THE PROBLEM: Produce a verbatim transcription of the entries, with all pictures omitted.

DATA:
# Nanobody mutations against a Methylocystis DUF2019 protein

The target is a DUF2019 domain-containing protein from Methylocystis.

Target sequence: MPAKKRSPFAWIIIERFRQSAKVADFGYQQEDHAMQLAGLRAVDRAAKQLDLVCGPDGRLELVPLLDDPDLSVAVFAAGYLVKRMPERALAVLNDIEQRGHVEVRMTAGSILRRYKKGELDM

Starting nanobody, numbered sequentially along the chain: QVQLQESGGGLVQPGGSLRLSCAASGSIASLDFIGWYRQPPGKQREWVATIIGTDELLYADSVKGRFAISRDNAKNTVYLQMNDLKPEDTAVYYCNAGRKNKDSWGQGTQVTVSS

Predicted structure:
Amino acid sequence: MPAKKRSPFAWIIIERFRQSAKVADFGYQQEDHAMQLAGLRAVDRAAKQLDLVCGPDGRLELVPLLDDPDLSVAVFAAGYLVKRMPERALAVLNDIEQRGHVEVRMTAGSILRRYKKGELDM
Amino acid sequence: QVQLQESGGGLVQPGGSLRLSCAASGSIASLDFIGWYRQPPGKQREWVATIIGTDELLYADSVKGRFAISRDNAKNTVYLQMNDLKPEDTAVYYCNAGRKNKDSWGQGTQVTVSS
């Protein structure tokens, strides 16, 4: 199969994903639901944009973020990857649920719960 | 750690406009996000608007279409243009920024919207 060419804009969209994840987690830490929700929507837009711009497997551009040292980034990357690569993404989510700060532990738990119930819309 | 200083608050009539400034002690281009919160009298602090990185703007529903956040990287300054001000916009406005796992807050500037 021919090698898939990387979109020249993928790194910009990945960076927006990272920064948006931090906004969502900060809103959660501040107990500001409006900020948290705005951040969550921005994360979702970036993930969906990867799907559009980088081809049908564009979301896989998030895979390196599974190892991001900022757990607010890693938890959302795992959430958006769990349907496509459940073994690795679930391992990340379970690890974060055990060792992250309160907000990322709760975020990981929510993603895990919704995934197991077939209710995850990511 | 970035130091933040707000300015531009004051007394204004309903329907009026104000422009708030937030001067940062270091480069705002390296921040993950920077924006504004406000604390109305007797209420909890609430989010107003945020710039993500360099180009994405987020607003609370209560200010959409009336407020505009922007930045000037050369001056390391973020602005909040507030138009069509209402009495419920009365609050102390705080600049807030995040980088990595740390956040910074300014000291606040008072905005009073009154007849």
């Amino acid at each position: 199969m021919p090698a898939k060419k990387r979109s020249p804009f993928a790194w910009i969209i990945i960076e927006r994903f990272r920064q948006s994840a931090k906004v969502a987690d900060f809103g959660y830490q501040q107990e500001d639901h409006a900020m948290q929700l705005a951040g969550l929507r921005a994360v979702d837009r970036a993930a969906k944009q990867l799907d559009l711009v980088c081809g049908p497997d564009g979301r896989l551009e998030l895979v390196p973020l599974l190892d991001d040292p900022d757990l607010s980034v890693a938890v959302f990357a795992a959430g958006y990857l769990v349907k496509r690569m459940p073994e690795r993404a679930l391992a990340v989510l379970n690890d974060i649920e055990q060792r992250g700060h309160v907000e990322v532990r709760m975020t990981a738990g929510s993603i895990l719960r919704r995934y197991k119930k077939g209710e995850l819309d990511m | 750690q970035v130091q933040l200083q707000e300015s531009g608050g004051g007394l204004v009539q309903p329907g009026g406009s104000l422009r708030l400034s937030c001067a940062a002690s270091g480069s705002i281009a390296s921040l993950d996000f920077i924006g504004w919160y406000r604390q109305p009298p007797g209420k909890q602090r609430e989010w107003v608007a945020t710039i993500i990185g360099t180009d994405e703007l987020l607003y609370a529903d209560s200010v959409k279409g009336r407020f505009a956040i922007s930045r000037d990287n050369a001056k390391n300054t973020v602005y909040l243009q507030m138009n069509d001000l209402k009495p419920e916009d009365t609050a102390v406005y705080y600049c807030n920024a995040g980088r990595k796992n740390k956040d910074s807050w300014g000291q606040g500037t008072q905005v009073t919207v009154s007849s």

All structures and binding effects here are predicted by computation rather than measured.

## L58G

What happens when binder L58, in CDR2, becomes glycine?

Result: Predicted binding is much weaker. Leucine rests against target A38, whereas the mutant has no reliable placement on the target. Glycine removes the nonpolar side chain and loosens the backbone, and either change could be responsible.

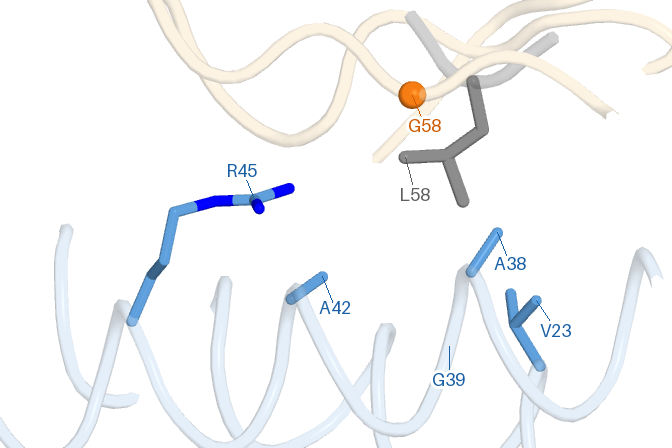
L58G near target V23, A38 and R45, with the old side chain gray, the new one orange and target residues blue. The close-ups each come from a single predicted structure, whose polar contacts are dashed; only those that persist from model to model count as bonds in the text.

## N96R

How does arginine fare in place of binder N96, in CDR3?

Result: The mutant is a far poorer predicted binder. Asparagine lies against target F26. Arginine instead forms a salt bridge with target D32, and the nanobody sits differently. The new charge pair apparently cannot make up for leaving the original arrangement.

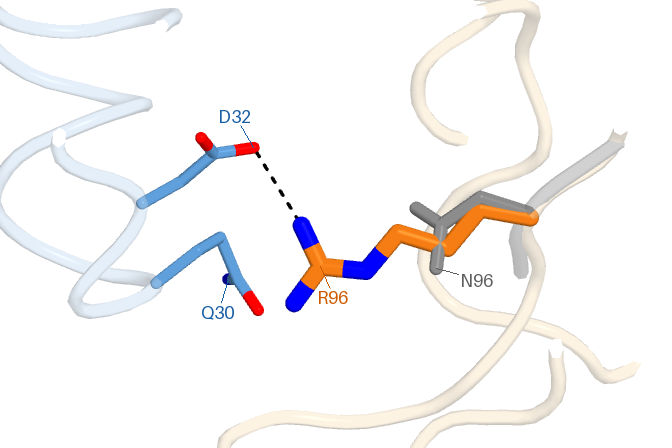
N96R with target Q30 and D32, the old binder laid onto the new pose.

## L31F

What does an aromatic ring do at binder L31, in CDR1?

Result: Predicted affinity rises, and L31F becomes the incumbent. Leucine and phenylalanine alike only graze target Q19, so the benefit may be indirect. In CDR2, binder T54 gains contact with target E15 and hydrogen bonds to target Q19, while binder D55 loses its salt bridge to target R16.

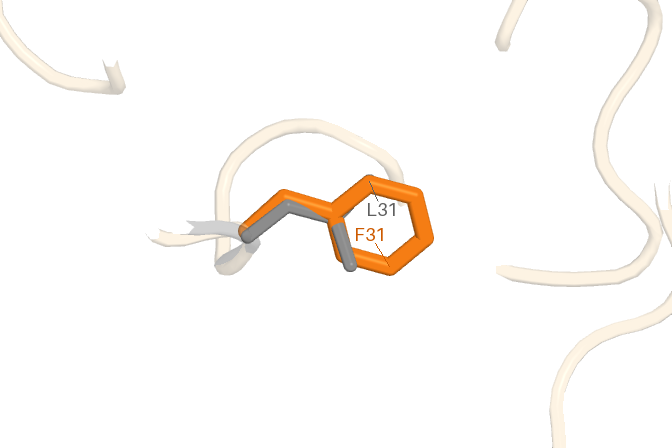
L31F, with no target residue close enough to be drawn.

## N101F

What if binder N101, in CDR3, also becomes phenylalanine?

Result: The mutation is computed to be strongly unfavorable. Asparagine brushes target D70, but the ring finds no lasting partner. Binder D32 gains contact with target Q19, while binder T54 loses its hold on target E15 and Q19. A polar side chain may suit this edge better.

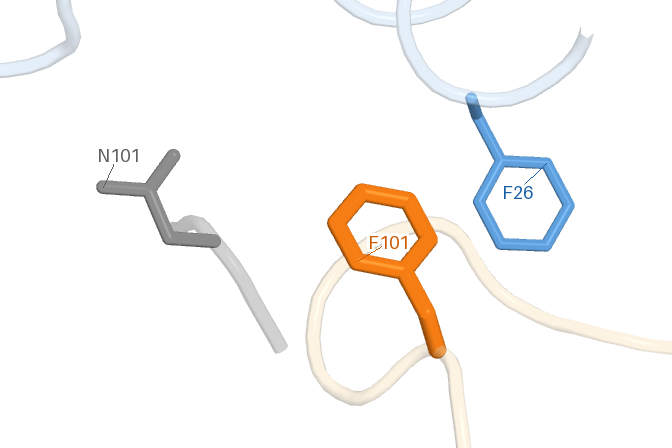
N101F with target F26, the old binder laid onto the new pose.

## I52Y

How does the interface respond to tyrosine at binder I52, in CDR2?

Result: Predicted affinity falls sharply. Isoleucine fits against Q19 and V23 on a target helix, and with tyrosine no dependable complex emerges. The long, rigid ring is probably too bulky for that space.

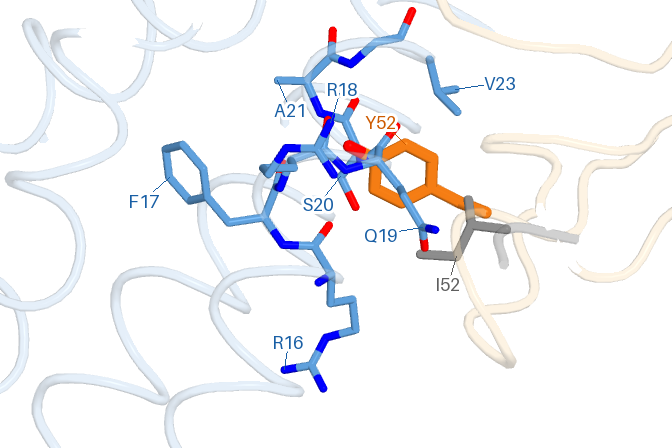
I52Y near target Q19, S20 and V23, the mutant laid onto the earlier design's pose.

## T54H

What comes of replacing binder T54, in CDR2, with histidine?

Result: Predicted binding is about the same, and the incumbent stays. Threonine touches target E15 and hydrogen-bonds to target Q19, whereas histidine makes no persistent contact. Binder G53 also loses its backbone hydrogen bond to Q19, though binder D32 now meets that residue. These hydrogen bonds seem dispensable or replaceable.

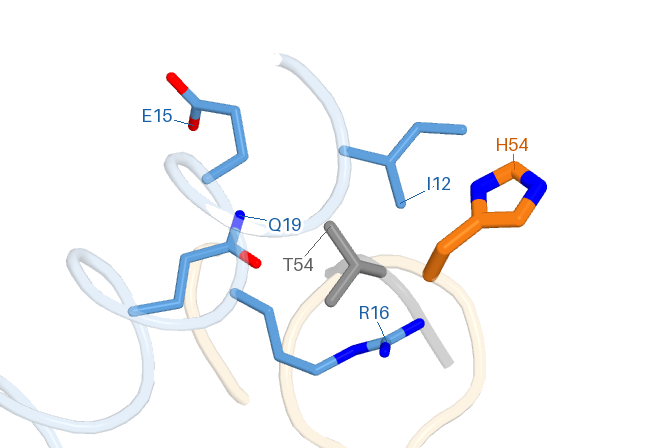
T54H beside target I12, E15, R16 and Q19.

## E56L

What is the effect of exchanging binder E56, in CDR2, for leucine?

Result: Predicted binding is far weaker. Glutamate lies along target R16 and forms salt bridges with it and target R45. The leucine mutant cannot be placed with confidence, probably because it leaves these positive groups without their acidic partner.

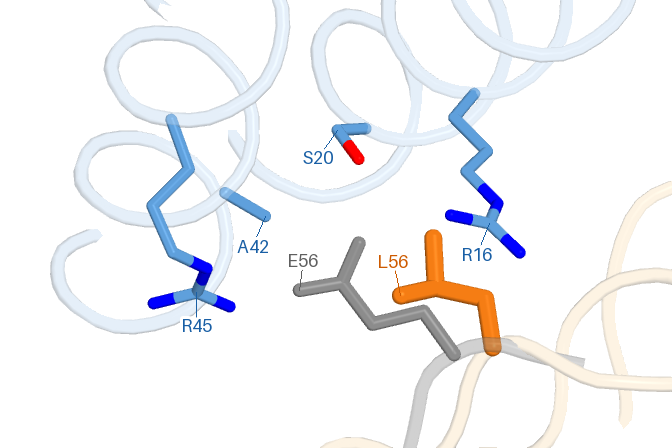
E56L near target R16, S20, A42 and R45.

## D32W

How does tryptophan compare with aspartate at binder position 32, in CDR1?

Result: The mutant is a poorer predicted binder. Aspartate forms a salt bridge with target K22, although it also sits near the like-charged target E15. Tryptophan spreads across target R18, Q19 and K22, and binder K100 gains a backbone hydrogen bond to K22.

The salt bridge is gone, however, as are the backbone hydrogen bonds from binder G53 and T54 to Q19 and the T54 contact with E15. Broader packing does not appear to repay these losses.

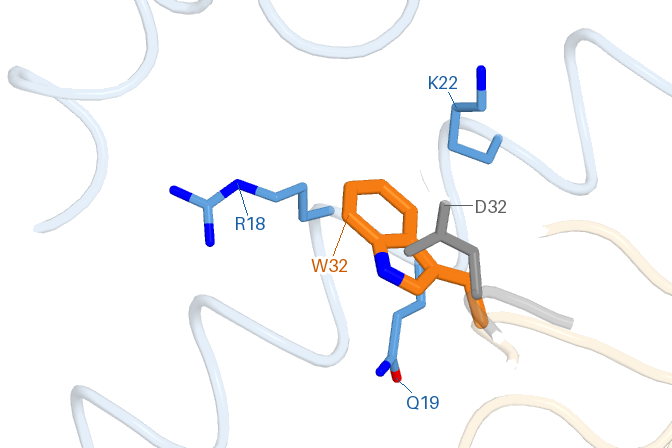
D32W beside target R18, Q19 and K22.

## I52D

RESPONSE:
# Nanobody mutations against a Methylocystis DUF2019 protein

The target is a DUF2019 domain-containing protein from Methylocystis.

Target sequence: MPAKKRSPFAWIIIERFRQSAKVADFGYQQEDHAMQLAGLRAVDRAAKQLDLVCGPDGRLELVPLLDDPDLSVAVFAAGYLVKRMPERALAVLNDIEQRGHVEVRMTAGSILRRYKKGELDM

Starting nanobody, numbered sequentially along the chain: QVQLQESGGGLVQPGGSLRLSCAASGSIASLDFIGWYRQPPGKQREWVATIIGTDELLYADSVKGRFAISRDNAKNTVYLQMNDLKPEDTAVYYCNAGRKNKDSWGQGTQVTVSS

Predicted structure:
Amino acid sequence: MPAKKRSPFAWIIIERFRQSAKVADFGYQQEDHAMQLAGLRAVDRAAKQLDLVCGPDGRLELVPLLDDPDLSVAVFAAGYLVKRMPERALAVLNDIEQRGHVEVRMTAGSILRRYKKGELDM
Amino acid sequence: QVQLQESGGGLVQPGGSLRLSCAASGSIASLDFIGWYRQPPGKQREWVATIIGTDELLYADSVKGRFAISRDNAKNTVYLQMNDLKPEDTAVYYCNAGRKNKDSWGQGTQVTVSS
């Protein structure tokens, strides 16, 4: 199969994903639901944009973020990857649920719960 | 750690406009996000608007279409243009920024919207 060419804009969209994840987690830490929700929507837009711009497997551009040292980034990357690569993404989510700060532990738990119930819309 | 200083608050009539400034002690281009919160009298602090990185703007529903956040990287300054001000916009406005796992807050500037 021919090698898939990387979109020249993928790194910009990945960076927006990272920064948006931090906004969502900060809103959660501040107990500001409006900020948290705005951040969550921005994360979702970036993930969906990867799907559009980088081809049908564009979301896989998030895979390196599974190892991001900022757990607010890693938890959302795992959430958006769990349907496509459940073994690795679930391992990340379970690890974060055990060792992250309160907000990322709760975020990981929510993603895990919704995934197991077939209710995850990511 | 970035130091933040707000300015531009004051007394204004309903329907009026104000422009708030937030001067940062270091480069705002390296921040993950920077924006504004406000604390109305007797209420909890609430989010107003945020710039993500360099180009994405987020607003609370209560200010959409009336407020505009922007930045000037050369001056390391973020602005909040507030138009069509209402009495419920009365609050102390705080600049807030995040980088990595740390956040910074300014000291606040008072905005009073009154007849």
């Amino acid at each position: 199969m021919p090698a898939k060419k990387r979109s020249p804009f993928a790194w910009i969209i990945i960076e927006r994903f990272r920064q948006s994840a931090k906004v969502a987690d900060f809103g959660y830490q501040q107990e500001d639901h409006a900020m948290q929700l705005a951040g969550l929507r921005a994360v979702d837009r970036a993930a969906k944009q990867l799907d559009l711009v980088c081809g049908p497997d564009g979301r896989l551009e998030l895979v390196p973020l599974l190892d991001d040292p900022d757990l607010s980034v890693a938890v959302f990357a795992a959430g958006y990857l769990v349907k496509r690569m459940p073994e690795r993404a679930l391992a990340v989510l379970n690890d974060i649920e055990q060792r992250g700060h309160v907000e990322v532990r709760m975020t990981a738990g929510s993603i895990l719960r919704r995934y197991k119930k077939g209710e995850l819309d990511m | 750690q970035v130091q933040l200083q707000e300015s531009g608050g004051g007394l204004v009539q309903p329907g009026g406009s104000l422009r708030l400034s937030c001067a940062a002690s270091g480069s705002i281009a390296s921040l993950d996000f920077i924006g504004w919160y406000r604390q109305p009298p007797g209420k909890q602090r609430e989010w107003v608007a945020t710039i993500i990185g360099t180009d994405e703007l987020l607003y609370a529903d209560s200010v959409k279409g009336r407020f505009a956040i922007s930045r000037d990287n050369a001056k390391n300054t973020v602005y909040l243009q507030m138009n069509d001000l209402k009495p419920e916009d009365t609050a102390v406005y705080y600049c807030n920024a995040g980088r990595k796992n740390k956040d910074s807050w300014g000291q606040g500037t008072q905005v009073t919207v009154s007849s």

All structures and binding effects here are predicted by computation rather than measured.

## L58G

What happens when binder L58, in CDR2, becomes glycine?

Result: Predicted binding is much weaker. Leucine rests against target A38, whereas the mutant has no reliable placement on the target. Glycine removes the nonpolar side chain and loosens the backbone, and either change could be responsible.

L58G near target V23, A38 and R45, with the old side chain gray, the new one orange and target residues blue. The close-ups each come from a single predicted structure, whose polar contacts are dashed; only those that persist from model to model count as bonds in the text.

## N96R

How does arginine fare in place of binder N96, in CDR3?

Result: The mutant is a far poorer predicted binder. Asparagine lies against target F26. Arginine instead forms a salt bridge with target D32, and the nanobody sits differently. The new charge pair apparently cannot make up for leaving the original arrangement.

N96R with target Q30 and D32, the old binder laid onto the new pose.

## L31F

What does an aromatic ring do at binder L31, in CDR1?

Result: Predicted affinity rises, and L31F becomes the incumbent. Leucine and phenylalanine alike only graze target Q19, so the benefit may be indirect. In CDR2, binder T54 gains contact with target E15 and hydrogen bonds to target Q19, while binder D55 loses its salt bridge to target R16.

L31F, with no target residue close enough to be drawn.

## N101F

What if binder N101, in CDR3, also becomes phenylalanine?

Result: The mutation is computed to be strongly unfavorable. Asparagine brushes target D70, but the ring finds no lasting partner. Binder D32 gains contact with target Q19, while binder T54 loses its hold on target E15 and Q19. A polar side chain may suit this edge better.

N101F with target F26, the old binder laid onto the new pose.

## I52Y

How does the interface respond to tyrosine at binder I52, in CDR2?

Result: Predicted affinity falls sharply. Isoleucine fits against Q19 and V23 on a target helix, and with tyrosine no dependable complex emerges. The long, rigid ring is probably too bulky for that space.

I52Y near target Q19, S20 and V23, the mutant laid onto the earlier design's pose.

## T54H

What comes of replacing binder T54, in CDR2, with histidine?

Result: Predicted binding is about the same, and the incumbent stays. Threonine touches target E15 and hydrogen-bonds to target Q19, whereas histidine makes no persistent contact. Binder G53 also loses its backbone hydrogen bond to Q19, though binder D32 now meets that residue. These hydrogen bonds seem dispensable or replaceable.

T54H beside target I12, E15, R16 and Q19.

## E56L

What is the effect of exchanging binder E56, in CDR2, for leucine?

Result: Predicted binding is far weaker. Glutamate lies along target R16 and forms salt bridges with it and target R45. The leucine mutant cannot be placed with confidence, probably because it leaves these positive groups without their acidic partner.

E56L near target R16, S20, A42 and R45.

## D32W

How does tryptophan compare with aspartate at binder position 32, in CDR1?

Result: The mutant is a poorer predicted binder. Aspartate forms a salt bridge with target K22, although it also sits near the like-charged target E15. Tryptophan spreads across target R18, Q19 and K22, and binder K100 gains a backbone hydrogen bond to K22.

The salt bridge is gone, however, as are the backbone hydrogen bonds from binder G53 and T54 to Q19 and the T54 contact with E15. Broader packing does not appear to repay these losses.

D32W beside target R18, Q19 and K22.

## I52D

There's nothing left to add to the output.